Yes, but the price difference between buying a used x86-64 server with 512GB and 1024GB isn't that great, and if you're already determined to buy the hardware to run in CPU a "large" model (eg: Not Qwen 3.6 35B-A3B, gemma4 or similar size), the loss of quality and sometimes suspicious nature of the output from a 4-bit quant might be undesirable vs running a Q8 quant or full precision.
You would also want a lot of RAM for context/kv cache to make it usable so just the amount of RAM that will fit a Q4 model and run it (before any cache starts getting populated through active use) isn't enough.
Agreed. There are some crazy good deals on these older servers. For me, the inference speed would be fine as I'd just get on with a million other tasks between each response.
Article reads as though written by someone who doesn't have much experience with deployments like this. Underestimates the memory needed to run with a reasonable amount of context. Misses two other obvious targets:
1) 4x DGX Spark (or equivalent other GB10 boxes) with a switch (MikroTik CRS504 or CRS804) and TP=4.
2) 4x RTX PRO 6000 box. Probably the most practical for cost/perf if you want on-prem as an individual.
Both would be best to run a 2-bit quant so everything can stay resident (article claims you could run a 4-bit quant with 4x RTX 6000 Ada, and while technically true it would mean a lot of the weights are streaming from DRAM, so it would be slow and impractical. You would need 8x RTX PRO 6000 to run 4 bit at a good speed).
This model quantizes unusually well: https://unsloth.ai/docs/models/glm-5.2#quantization-analysis
Can you really say you're running GLM 5.2 if its a 2 bit quant? It might be usable but the capabilities will definitely not be the same.

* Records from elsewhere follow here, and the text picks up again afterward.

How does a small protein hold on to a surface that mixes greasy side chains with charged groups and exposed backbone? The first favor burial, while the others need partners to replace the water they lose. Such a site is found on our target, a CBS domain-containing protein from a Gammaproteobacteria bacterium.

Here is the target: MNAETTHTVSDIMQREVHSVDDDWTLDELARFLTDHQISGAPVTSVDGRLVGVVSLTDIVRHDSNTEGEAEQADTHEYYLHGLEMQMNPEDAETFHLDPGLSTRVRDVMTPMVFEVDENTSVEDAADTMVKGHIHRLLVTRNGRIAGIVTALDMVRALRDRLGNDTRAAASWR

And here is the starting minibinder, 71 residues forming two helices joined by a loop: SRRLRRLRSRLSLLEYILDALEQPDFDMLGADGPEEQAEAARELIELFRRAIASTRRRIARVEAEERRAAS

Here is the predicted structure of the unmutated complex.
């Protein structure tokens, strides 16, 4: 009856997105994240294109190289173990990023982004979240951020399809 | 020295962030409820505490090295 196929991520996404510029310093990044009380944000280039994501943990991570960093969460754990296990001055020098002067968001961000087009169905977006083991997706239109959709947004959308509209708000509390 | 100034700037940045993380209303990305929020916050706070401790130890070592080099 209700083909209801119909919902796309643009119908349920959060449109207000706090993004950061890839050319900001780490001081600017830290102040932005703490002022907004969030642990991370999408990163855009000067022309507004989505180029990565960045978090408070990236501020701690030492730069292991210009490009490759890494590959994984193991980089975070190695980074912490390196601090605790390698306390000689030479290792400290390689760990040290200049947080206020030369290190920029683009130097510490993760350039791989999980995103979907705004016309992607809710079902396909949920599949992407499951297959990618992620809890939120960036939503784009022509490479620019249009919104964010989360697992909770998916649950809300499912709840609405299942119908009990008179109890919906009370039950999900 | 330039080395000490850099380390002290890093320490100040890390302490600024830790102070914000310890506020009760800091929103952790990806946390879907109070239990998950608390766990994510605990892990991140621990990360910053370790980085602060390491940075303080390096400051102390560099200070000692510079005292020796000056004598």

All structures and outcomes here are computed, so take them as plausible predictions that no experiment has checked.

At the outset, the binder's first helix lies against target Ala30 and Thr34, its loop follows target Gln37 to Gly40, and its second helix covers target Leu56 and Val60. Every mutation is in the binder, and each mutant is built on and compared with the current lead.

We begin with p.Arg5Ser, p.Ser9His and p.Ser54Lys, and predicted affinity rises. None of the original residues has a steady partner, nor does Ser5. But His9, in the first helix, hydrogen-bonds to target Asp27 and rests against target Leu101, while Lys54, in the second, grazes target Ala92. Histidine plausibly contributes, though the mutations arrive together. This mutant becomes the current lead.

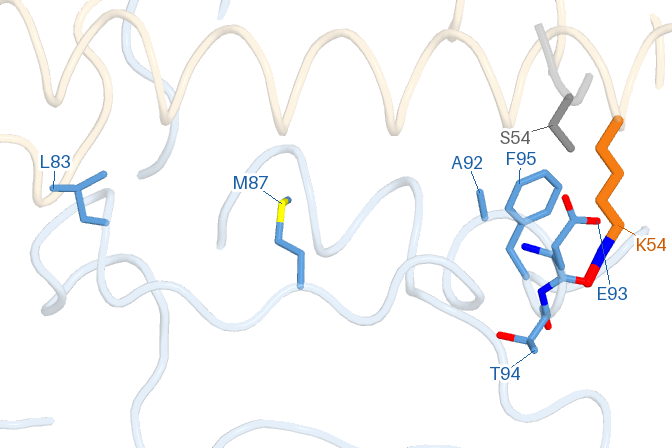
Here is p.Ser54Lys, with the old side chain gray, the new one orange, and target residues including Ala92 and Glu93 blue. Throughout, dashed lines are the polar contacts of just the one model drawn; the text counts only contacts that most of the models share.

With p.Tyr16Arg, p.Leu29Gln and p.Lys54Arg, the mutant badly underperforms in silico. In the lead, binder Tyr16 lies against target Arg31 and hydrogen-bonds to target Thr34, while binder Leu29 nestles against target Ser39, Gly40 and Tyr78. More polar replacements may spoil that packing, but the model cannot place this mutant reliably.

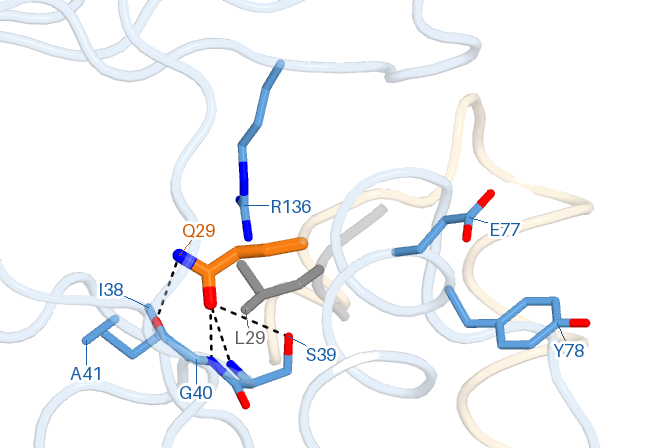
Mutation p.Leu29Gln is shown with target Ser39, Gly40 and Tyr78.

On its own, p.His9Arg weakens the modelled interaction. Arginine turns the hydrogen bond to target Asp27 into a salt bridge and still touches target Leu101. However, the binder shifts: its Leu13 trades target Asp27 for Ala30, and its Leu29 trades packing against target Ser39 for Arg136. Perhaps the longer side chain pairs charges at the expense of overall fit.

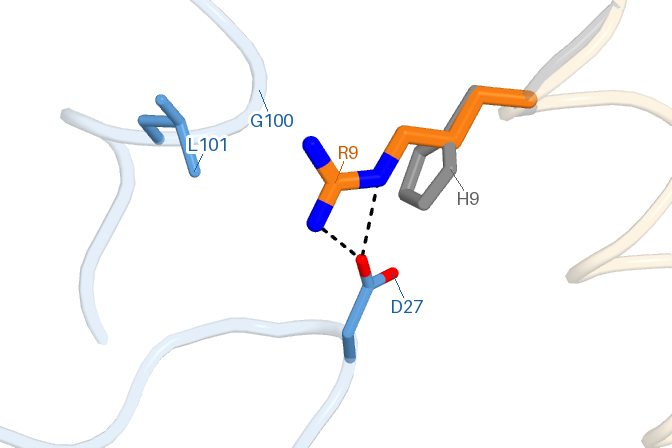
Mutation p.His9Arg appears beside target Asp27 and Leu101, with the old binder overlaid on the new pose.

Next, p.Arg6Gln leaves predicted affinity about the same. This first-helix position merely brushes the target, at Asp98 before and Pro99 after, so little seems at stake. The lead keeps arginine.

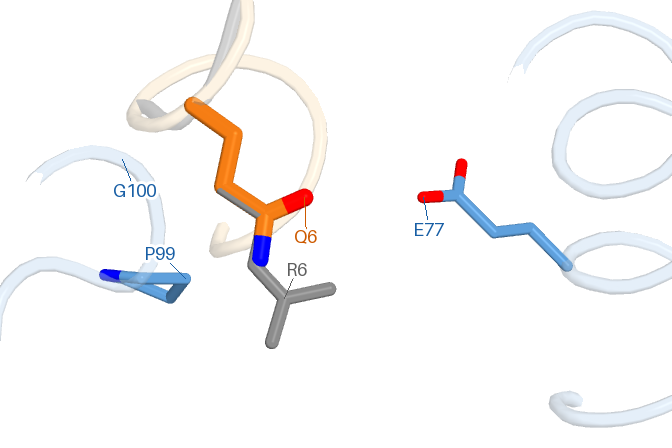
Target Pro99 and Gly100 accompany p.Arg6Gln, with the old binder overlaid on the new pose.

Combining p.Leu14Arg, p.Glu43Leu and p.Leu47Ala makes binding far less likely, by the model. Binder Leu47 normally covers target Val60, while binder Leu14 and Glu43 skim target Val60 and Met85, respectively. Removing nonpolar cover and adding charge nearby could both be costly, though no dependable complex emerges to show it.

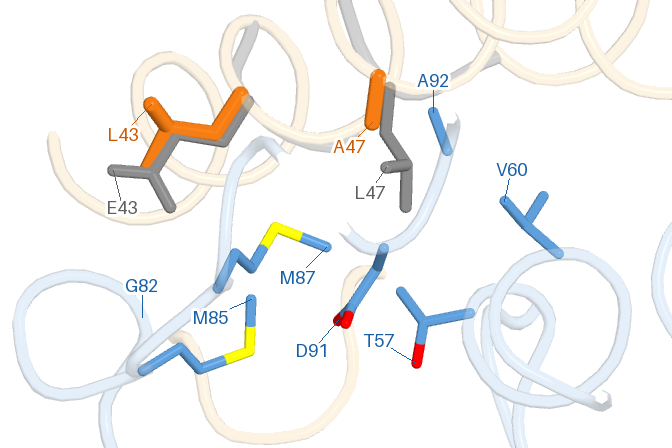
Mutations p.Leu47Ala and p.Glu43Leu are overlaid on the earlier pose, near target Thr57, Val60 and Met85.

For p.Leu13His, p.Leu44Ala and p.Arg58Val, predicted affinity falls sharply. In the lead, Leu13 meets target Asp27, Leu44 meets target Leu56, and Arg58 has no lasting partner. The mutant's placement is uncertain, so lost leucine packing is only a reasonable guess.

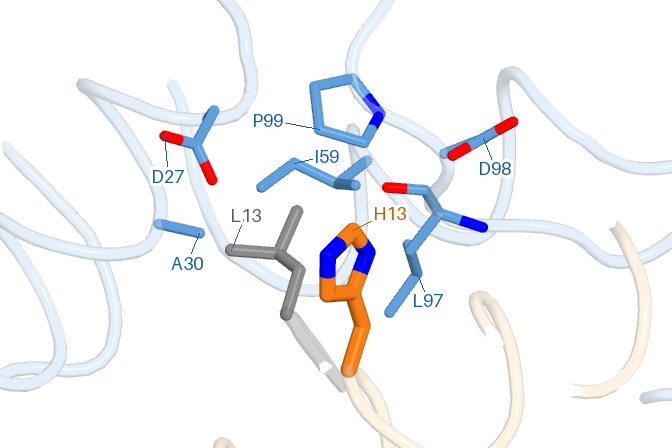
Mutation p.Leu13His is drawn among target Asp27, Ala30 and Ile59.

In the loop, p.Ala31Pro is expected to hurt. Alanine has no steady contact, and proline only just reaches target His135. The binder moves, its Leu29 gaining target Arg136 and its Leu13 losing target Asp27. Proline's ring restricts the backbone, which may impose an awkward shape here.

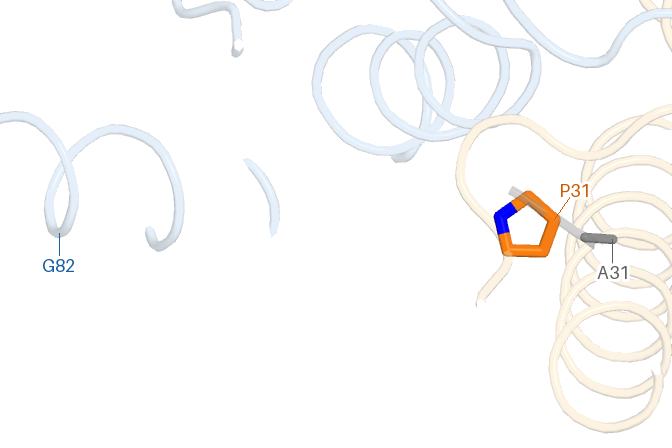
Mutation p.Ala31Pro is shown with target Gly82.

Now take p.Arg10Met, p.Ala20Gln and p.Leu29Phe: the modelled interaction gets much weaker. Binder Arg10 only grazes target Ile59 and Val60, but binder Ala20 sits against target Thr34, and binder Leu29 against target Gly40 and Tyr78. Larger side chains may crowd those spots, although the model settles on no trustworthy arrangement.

I do think it's going to get harder and harder to run bleeding-edge models; this is just the start of it.
It being hard for the average joe to run these at its fullest potential is unfortunate, but the important part is that _you can_ assuming you can acquire the resources.
I think that's going to be important for the sake of preserving privacy and freedom of information in the long run. We're seeing this play out right now with Anthropic originally playing the "safety" card for why they can't let everyone at Mythos and subsequently got on the US Gov't radar with access to Fable being pulled.

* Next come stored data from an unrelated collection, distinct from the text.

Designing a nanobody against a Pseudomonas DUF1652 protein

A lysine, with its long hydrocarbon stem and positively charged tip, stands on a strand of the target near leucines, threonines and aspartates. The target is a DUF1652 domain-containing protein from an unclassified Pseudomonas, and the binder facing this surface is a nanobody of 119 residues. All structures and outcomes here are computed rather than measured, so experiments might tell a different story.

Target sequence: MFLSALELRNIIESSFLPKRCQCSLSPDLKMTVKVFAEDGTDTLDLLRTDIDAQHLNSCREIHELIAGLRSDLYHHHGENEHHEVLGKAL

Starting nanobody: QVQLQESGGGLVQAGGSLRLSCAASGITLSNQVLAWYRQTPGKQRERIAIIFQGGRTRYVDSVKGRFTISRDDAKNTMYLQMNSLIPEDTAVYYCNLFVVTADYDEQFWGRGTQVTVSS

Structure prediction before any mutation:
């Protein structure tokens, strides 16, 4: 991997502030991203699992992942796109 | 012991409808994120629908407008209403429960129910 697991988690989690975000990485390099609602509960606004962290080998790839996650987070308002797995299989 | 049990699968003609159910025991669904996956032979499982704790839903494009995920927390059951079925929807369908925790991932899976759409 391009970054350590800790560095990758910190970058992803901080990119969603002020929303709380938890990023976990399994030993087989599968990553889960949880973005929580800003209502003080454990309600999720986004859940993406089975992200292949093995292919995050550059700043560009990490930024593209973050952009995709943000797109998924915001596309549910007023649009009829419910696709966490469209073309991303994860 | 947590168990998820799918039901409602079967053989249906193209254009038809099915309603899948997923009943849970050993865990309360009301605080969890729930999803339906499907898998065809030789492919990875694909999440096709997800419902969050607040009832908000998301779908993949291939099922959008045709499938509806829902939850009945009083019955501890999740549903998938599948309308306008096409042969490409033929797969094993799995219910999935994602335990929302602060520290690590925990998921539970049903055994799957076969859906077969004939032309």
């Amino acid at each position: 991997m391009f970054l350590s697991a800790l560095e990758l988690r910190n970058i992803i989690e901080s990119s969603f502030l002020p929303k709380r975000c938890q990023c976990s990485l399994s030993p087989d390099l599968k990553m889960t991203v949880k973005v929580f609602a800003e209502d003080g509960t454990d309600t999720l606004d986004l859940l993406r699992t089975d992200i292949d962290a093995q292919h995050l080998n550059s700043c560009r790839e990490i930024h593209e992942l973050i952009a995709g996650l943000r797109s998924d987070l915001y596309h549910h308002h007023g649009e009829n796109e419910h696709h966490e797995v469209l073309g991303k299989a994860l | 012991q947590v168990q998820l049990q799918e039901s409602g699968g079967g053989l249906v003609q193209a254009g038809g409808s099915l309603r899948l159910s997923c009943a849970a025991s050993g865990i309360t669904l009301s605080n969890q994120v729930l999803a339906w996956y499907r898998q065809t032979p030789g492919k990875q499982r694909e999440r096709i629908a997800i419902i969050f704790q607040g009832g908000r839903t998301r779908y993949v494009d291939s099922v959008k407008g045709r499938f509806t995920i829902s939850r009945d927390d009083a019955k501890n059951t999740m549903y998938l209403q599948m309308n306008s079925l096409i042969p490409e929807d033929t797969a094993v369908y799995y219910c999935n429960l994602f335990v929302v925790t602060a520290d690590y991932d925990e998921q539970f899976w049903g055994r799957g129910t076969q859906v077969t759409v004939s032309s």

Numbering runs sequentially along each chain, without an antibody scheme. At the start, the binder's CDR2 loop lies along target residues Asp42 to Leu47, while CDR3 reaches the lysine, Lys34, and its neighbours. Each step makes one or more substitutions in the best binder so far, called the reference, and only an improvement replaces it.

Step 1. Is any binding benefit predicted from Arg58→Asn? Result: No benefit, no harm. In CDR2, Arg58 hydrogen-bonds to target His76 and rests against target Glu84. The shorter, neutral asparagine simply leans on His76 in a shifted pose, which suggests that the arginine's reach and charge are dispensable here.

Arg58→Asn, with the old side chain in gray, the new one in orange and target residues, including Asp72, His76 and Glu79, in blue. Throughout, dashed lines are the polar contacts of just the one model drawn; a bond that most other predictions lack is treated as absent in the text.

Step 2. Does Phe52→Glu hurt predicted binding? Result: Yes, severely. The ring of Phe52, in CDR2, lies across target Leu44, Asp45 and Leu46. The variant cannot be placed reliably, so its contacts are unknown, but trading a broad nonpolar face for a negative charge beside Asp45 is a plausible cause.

The next biggest milestone will be an open-weights challenger to Mythos. There'll be consequences to that, but I feel those are less worse than someone else deciding what you can and can't use a model for.
I think people overrate 'local' part of open Models vs private. With OpenAI my choice is 1. I have to use them, even if they decide to double the cost or work with govt to blow my country. My $5 server can't run GLM but I have choice from many providers based on my requirements of cost, data residency, political alignment.
Terrible zero value article, I am extremely surprised it is upvoted.
That being said Artificial Analysis just came out with a brand new benchmark where it scored between opus 4.8 and gpt-5.5 and well behind fable-5 so it's definitely frontier-ish https://x.com/ArtificialAnlys/status/2067744637155226101
Thats just stupid.
- Why should I run it on local hardware when there are already about a dozen US provider available?
- To compare the token usage per task with GLM 5.1 is worthless when GLM 5.1 is unable to do the task.
- Not even z.ai itself runs the model with BF16 weights.
- I couldn't care less how good the model is at drawing a pelican on a bicycle.
Pretty sure the article is fully written by LLM without editing at all. See all the — emdash sprinkled all over.
The 4 emdashes are in the headline, the introtext below the headline, in the author bio, and the site 's footer — all of them might have been inserted by the website editor, not the original author.